Я знаю, что когда говоришь что-нибудь, то авторство своей фразы надо бы подчеркивать фирменной интонационной ужимкой, можно не слишком оригинальной, но она закрепит в памяти собеседников, что эту фразу — раз уж она запомнилась — произнес именно ты. Не важно, пусть Никита. Мне никогда не везет с авторством, мне самому мои мысли редко кажутся пригодными для дальнейшего цитирования, а артистическая скромность не дает украсить их произнесение собственным росчерком. Печально только, что ко мне частенько с видом несомненной свежести возвращаются мои же шутки, тогда как я мог бы радоваться более изобретательным новинкам.

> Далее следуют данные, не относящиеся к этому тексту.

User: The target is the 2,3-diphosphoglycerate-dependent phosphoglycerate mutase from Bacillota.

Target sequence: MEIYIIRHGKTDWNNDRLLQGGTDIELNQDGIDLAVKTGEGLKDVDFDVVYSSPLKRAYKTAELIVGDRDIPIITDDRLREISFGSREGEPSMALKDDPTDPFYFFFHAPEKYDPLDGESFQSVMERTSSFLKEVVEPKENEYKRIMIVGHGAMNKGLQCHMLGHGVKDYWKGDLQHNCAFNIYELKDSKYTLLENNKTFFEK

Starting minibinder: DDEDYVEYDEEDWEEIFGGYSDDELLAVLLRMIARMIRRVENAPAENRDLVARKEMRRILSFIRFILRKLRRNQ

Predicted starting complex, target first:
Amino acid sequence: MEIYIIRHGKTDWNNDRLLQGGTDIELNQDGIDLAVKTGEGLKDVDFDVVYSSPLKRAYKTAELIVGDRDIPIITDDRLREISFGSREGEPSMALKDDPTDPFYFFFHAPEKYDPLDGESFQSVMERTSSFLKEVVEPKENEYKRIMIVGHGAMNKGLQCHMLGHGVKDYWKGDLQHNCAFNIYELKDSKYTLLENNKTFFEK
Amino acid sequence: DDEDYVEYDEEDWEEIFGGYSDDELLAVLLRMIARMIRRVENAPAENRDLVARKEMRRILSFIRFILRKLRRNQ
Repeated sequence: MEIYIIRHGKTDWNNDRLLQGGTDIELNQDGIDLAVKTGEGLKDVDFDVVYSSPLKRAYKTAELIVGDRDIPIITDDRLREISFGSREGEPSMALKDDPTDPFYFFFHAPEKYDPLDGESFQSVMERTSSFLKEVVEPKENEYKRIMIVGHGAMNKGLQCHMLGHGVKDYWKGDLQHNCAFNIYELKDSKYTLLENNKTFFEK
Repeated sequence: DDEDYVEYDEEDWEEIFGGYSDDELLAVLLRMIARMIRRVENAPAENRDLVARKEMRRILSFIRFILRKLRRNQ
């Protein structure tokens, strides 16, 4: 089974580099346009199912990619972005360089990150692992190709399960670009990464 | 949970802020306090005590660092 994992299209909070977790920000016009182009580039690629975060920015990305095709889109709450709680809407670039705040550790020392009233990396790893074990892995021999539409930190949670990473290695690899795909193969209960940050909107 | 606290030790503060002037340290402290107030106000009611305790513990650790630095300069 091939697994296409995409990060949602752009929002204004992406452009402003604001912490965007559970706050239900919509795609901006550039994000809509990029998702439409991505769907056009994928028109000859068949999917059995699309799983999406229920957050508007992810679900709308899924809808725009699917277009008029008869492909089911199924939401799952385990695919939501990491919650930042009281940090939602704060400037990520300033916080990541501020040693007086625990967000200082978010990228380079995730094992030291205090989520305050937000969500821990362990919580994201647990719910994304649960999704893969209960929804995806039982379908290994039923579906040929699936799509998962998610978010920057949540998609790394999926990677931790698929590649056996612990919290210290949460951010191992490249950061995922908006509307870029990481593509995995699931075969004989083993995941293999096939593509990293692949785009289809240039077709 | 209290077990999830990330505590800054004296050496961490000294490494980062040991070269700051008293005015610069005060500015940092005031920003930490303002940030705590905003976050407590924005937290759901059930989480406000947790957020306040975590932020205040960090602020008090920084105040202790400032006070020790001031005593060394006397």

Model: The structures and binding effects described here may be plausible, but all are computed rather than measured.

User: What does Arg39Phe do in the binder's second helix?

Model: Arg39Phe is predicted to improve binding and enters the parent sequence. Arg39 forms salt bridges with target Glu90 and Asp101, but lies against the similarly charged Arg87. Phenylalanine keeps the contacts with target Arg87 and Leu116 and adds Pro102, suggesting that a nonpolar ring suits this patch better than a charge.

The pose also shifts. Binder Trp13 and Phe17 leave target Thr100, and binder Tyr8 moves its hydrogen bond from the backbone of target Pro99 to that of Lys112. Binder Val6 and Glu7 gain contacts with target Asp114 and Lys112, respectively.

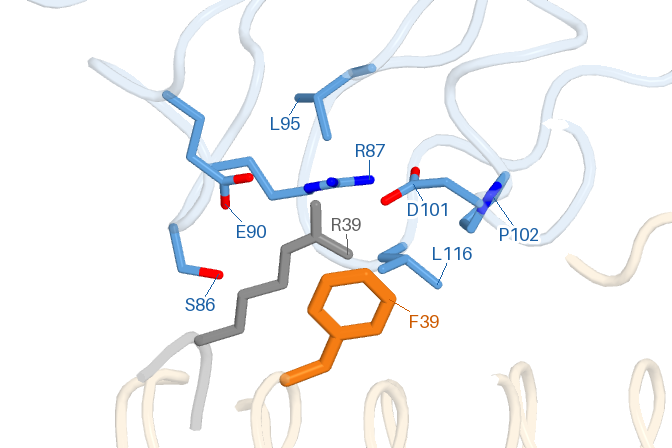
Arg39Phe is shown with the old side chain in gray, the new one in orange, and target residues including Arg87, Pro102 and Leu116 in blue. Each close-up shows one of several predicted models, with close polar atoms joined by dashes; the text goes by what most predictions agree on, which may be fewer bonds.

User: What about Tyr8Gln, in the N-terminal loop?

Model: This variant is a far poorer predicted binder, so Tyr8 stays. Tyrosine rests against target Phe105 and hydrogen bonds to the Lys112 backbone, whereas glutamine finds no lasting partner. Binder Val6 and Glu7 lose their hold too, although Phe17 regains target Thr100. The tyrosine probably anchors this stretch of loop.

Мы вернулись к столу. Юлию спросили, за что это на нее — одну из лучших учениц — так ополчилась Горностаева. Добрейшая бабушка…

— У меня с ней не было никаких проблем, — признался Никита.

— При твоей идиосинкразии к учебникам, ты легко отделался, — сказала Юлия.

— Кто мог подумать, — заметила печальная Коваль, — а ведь какая вредная оказалась!

Со стыдом я признался себе, что до сих пор не потрудился узнать у Юлии, какой именно экзамен она провалила. Впрочем мне тут же показалось, что я спрашивал и потом забыл об этом. Добрая моя совесть, ты еще щедра на утешение.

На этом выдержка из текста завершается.